Rabbi Kleinbaum also taught about Rabbi Joachim Prinz, who had been a rabbi in Berlin, and who spoke at the March on Washington right before Dr. King. Rabbi Kleinbaum quoted from his speech:
“’Neighbor is not a geographic term. It is a moral concept. It means our collective responsibility for the preservation of man’s dignity and integrity.
“‘From our Jewish historic experience of three and a half thousand years we say: Our ancient history began with slavery and the yearning for freedom. During the Middle Ages my people lived for a thousand years in the ghettos of Europe. Our modern history begins with a proclamation of emancipation.
“‘It is for these reasons that it is not merely sympathy and compassion for the black people of America that motivates us. It is, above all and beyond all such sympathies and emotions, a sense of complete identification and solidarity born of our own painful historic experience.
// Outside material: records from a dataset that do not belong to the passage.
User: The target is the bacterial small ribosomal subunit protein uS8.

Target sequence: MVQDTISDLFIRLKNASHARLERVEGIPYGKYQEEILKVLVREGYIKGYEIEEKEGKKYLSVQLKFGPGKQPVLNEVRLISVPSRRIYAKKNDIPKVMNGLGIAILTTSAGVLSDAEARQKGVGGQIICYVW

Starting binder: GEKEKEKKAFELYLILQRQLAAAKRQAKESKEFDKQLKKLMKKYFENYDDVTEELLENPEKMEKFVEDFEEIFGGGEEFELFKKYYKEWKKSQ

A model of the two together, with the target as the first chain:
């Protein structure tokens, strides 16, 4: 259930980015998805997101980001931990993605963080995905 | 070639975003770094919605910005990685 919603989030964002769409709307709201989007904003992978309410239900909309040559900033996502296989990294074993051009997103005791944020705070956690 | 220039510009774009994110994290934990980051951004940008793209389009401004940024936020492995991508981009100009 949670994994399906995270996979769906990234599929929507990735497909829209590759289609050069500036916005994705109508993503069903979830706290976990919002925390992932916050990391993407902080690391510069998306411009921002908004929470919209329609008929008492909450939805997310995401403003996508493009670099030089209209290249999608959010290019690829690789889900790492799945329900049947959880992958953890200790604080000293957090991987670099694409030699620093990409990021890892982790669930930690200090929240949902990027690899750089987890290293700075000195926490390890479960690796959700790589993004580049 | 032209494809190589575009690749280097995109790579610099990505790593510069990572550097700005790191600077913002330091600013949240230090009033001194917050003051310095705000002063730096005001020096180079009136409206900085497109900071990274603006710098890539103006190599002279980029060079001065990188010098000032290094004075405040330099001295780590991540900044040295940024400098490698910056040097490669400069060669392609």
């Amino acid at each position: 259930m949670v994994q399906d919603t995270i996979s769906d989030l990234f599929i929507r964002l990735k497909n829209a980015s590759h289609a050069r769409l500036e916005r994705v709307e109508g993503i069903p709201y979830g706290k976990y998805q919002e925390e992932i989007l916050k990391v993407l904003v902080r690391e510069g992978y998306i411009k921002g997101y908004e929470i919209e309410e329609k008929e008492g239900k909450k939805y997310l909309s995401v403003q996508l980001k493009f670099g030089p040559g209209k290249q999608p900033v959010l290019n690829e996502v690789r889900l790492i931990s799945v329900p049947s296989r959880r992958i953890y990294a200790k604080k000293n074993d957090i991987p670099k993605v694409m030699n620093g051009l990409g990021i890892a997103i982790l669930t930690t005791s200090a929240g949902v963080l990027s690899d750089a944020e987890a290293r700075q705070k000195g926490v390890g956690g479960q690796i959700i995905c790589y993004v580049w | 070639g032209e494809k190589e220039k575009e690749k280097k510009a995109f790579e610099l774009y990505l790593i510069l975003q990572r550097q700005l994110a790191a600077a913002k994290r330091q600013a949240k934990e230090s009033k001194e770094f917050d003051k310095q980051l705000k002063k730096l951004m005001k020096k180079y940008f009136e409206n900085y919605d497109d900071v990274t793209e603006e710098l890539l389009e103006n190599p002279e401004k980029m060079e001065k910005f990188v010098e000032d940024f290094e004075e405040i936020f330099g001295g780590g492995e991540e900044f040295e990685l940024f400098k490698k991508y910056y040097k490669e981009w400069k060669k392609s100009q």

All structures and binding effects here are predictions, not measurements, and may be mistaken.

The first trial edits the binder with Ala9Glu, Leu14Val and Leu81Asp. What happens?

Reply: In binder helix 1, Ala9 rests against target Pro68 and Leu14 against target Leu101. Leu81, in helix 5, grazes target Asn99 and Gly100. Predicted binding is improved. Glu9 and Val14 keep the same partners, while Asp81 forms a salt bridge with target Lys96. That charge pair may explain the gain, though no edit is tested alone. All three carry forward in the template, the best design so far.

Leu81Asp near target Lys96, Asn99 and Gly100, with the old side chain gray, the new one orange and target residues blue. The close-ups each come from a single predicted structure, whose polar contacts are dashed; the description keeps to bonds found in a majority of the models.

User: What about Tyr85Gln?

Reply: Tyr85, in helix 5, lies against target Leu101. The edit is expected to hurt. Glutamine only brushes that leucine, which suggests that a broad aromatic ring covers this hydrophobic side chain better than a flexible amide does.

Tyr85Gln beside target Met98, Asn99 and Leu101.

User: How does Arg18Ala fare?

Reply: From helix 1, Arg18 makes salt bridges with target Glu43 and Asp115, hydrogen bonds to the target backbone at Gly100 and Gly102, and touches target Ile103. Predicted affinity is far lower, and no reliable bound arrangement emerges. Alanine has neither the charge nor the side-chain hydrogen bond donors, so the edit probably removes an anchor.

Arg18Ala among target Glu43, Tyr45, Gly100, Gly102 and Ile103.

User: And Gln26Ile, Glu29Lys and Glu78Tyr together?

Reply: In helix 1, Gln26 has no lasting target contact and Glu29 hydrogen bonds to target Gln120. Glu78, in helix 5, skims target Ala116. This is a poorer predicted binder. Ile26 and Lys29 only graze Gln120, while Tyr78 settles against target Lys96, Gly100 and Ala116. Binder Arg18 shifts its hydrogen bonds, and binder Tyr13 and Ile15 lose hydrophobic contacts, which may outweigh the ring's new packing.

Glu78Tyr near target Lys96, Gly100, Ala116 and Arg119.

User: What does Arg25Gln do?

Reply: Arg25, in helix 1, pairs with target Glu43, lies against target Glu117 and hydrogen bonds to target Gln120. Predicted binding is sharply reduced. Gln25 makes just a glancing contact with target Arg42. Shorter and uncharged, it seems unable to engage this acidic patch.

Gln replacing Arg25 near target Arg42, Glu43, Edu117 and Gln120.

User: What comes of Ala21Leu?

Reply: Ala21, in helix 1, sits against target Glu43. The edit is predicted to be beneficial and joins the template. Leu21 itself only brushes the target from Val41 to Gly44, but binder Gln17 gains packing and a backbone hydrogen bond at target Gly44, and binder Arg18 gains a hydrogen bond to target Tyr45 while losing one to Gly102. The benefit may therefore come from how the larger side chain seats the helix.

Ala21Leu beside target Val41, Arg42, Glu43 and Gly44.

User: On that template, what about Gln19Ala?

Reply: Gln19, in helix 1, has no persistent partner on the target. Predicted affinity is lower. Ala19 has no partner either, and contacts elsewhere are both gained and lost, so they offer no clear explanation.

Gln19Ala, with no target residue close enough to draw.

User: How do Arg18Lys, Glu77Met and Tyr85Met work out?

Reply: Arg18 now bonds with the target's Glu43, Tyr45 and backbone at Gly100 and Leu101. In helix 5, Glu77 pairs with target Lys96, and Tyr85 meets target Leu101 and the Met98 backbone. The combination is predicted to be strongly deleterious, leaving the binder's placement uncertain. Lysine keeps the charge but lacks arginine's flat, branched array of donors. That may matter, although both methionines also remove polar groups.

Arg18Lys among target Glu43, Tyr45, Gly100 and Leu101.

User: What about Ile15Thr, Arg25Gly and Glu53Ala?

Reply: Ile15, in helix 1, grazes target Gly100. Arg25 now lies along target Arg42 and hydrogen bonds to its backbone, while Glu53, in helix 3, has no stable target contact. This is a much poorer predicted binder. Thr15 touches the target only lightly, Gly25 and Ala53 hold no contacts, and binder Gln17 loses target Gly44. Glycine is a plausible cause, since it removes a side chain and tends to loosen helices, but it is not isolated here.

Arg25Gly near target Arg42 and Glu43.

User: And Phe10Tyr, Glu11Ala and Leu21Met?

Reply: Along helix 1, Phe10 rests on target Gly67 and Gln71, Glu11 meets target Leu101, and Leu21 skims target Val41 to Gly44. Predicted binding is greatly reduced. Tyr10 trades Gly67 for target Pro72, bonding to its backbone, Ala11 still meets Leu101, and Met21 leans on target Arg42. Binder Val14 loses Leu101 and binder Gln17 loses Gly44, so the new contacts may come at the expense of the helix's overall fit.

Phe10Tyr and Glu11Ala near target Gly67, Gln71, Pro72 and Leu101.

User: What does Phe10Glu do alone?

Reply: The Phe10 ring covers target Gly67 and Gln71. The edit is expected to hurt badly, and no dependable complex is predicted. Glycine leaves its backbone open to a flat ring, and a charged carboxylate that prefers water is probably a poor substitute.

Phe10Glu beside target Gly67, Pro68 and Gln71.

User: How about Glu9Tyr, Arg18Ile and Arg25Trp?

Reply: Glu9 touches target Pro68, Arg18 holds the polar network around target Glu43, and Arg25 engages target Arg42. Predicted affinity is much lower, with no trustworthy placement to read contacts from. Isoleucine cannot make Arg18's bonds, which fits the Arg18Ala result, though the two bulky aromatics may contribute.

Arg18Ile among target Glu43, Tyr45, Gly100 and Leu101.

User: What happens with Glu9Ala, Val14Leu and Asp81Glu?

“‘When I was the rabbi of the Jewish community in Berlin, under the Hitler regime, I learned many things. The most important thing that I learned under those tragic circumstances was that bigotry and hatred are not the most urgent problem. The most urgent, the most disgraceful, the most shameful, and the most tragic problem is silence.
“‘A great people which had created a great civilization had become a nation of silent onlookers. They remained silent in the face of hate, in the face of brutality and in the face of mass murder.
“‘America must not become a nation of onlookers. America must not remain silent. Not merely black America, but all of America.’”
Senior Rabbi Sharon Kleinbaum delivered this drashah at Kabbalat Shabbat services on Friday, August 25, 2023 / 9 Elul 5783.